(RECORDS FOR THE EXERCISE Opens)

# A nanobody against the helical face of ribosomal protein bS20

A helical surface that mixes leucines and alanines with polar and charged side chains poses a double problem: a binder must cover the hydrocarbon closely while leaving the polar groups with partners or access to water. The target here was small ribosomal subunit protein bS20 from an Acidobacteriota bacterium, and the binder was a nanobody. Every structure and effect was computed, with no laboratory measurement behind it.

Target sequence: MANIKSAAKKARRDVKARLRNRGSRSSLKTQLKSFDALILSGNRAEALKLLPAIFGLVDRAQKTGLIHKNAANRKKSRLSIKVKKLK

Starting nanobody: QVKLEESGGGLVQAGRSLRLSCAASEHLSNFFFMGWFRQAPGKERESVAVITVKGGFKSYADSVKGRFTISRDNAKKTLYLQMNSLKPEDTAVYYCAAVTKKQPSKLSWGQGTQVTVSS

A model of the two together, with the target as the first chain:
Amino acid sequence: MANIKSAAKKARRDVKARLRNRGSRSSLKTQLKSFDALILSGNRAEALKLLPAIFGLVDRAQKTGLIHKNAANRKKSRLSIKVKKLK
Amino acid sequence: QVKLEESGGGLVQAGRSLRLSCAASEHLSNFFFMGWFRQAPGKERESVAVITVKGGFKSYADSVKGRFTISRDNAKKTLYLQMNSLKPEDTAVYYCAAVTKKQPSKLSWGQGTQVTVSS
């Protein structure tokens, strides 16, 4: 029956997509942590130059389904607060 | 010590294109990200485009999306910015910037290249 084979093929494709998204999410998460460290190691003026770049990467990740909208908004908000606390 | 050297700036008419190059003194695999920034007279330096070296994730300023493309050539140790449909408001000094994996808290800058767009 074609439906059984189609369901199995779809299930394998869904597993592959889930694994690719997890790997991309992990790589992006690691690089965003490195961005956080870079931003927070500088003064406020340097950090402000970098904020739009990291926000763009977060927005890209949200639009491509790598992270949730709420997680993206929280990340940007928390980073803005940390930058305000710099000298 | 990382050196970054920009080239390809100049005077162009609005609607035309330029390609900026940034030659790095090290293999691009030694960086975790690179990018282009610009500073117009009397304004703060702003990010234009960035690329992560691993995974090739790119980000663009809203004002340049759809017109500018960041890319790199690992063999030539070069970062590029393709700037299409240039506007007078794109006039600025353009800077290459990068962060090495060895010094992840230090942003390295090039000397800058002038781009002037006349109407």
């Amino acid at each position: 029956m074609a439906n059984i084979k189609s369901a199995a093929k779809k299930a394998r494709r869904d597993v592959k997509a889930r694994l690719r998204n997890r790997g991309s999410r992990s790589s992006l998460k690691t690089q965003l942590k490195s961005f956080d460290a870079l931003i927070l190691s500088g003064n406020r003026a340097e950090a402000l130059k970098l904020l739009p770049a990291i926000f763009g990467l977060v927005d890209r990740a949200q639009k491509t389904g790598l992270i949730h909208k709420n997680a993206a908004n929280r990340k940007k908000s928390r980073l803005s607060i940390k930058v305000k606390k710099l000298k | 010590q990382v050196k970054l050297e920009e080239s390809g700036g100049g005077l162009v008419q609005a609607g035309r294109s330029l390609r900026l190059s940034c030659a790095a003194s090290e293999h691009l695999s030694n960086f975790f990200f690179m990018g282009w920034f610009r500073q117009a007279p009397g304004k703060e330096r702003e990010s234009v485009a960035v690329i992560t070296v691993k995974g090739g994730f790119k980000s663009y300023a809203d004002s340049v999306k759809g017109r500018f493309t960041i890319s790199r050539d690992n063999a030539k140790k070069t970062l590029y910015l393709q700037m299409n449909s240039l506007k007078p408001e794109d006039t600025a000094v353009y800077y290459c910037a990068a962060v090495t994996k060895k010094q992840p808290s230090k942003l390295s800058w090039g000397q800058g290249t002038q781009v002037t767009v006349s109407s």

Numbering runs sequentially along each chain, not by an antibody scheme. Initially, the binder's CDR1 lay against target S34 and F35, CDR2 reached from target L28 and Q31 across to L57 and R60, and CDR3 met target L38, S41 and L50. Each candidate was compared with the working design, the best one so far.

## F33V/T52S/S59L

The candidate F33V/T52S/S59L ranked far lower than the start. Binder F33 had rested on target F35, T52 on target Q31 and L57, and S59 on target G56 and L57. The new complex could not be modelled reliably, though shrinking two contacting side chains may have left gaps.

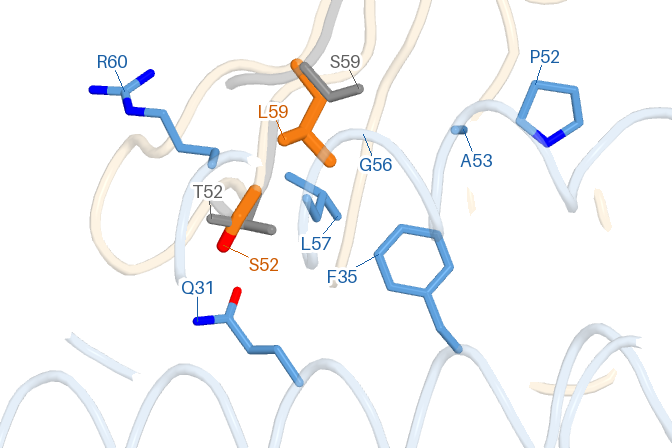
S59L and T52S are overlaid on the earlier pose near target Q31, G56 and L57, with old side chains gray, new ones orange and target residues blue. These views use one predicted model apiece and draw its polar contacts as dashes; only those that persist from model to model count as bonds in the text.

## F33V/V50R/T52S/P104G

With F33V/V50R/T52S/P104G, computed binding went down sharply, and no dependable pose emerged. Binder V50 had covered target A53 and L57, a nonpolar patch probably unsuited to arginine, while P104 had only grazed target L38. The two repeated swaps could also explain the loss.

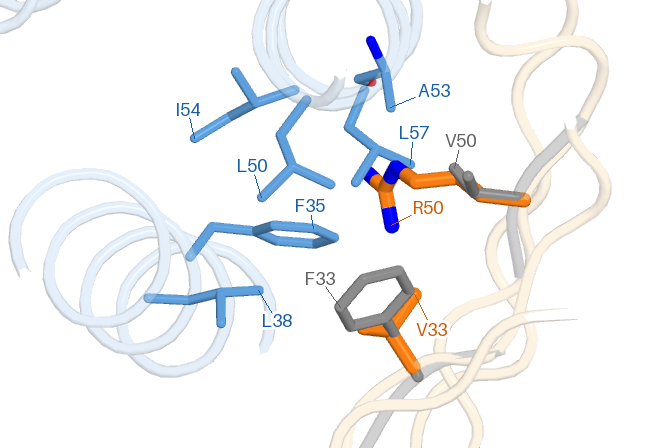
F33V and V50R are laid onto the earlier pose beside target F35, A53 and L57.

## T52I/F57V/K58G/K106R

(RECORDS FOR THE EXERCISE Closes)

Gather all lines from the records above in which "earlier" appears.

S59L and T52S are overlaid on the earlier pose near target Q31, G56 and L57, with old side chains gray, new ones orange and target residues blue. These views use one predicted model apiece and draw its polar contacts as dashes; only those that persist from model to model count as bonds in the text.
F33V and V50R are laid onto the earlier pose beside target F35, A53 and L57.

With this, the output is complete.